Extracted data Start Marker

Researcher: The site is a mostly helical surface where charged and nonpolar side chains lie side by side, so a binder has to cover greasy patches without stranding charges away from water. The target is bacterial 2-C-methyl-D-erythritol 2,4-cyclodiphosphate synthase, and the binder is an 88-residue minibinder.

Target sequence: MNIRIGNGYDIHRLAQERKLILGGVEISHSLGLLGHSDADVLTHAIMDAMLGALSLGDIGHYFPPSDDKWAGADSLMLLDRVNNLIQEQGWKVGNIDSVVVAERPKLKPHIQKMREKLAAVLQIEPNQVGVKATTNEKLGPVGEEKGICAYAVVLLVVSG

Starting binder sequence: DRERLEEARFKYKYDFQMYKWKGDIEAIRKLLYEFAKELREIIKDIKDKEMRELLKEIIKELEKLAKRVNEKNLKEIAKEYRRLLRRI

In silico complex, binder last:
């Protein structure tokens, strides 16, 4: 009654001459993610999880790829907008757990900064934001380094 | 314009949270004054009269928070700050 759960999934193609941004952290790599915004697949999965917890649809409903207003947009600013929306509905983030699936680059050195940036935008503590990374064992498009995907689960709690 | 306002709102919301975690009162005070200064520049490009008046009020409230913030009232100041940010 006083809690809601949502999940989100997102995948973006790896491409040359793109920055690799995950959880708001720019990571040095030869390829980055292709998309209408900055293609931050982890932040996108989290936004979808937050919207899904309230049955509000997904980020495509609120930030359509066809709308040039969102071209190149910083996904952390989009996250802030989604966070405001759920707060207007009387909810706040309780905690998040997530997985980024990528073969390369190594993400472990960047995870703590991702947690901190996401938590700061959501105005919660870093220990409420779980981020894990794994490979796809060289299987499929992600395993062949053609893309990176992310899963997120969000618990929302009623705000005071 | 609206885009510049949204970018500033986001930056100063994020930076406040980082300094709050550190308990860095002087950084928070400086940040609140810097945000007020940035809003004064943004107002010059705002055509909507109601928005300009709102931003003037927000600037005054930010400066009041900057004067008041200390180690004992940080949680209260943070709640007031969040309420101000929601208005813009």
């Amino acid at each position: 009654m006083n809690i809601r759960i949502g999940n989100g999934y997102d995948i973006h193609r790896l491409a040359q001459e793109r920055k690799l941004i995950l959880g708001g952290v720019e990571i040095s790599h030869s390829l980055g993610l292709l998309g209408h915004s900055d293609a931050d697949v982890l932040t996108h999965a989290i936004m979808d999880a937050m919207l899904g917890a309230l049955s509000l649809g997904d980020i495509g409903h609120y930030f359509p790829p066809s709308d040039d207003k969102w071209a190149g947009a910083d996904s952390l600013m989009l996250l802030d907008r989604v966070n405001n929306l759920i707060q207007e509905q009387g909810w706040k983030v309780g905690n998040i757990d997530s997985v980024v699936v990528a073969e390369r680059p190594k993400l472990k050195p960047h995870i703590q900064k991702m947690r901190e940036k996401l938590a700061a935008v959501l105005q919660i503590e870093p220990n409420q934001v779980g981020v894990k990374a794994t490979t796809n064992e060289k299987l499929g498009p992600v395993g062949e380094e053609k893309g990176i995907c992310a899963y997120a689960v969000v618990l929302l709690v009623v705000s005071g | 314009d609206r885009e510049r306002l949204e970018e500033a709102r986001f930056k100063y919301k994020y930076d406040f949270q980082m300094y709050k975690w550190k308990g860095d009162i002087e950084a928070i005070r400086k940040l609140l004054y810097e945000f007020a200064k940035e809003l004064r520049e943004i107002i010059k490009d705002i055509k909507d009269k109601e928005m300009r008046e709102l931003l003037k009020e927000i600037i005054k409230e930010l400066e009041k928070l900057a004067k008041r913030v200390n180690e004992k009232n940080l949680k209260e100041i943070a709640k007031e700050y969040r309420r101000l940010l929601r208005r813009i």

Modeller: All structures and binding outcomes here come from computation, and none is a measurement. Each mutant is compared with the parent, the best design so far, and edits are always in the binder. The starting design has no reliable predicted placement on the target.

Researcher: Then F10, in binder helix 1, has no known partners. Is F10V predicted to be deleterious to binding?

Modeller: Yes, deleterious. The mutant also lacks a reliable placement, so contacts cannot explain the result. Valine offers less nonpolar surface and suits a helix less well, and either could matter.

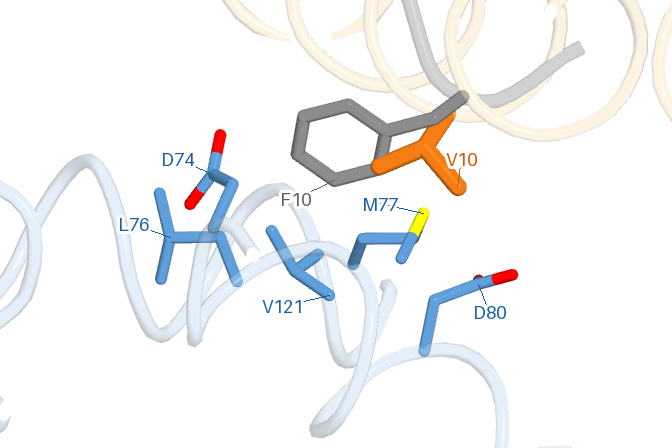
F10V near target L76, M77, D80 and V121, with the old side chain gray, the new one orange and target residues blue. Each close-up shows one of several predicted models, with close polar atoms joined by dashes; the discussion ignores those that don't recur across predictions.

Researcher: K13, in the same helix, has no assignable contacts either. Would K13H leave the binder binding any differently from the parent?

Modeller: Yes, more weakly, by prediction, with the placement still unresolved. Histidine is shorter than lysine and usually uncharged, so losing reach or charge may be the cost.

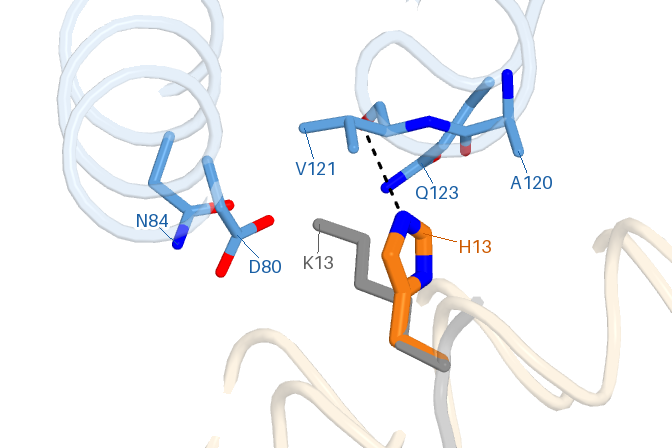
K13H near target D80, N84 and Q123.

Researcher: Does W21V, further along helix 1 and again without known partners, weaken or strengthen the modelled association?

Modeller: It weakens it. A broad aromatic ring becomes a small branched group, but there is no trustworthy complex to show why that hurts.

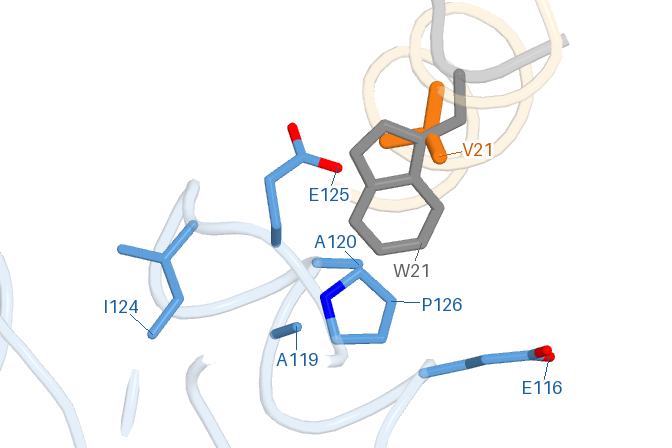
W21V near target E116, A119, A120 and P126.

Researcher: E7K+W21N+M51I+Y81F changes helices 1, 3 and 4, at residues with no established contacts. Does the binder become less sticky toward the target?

Extracted data End Marker

#### [What needs to be done]
Number of lines with the string "nonpolar" in them: give it by itself, based on the listing above.

#### [Task solution]
2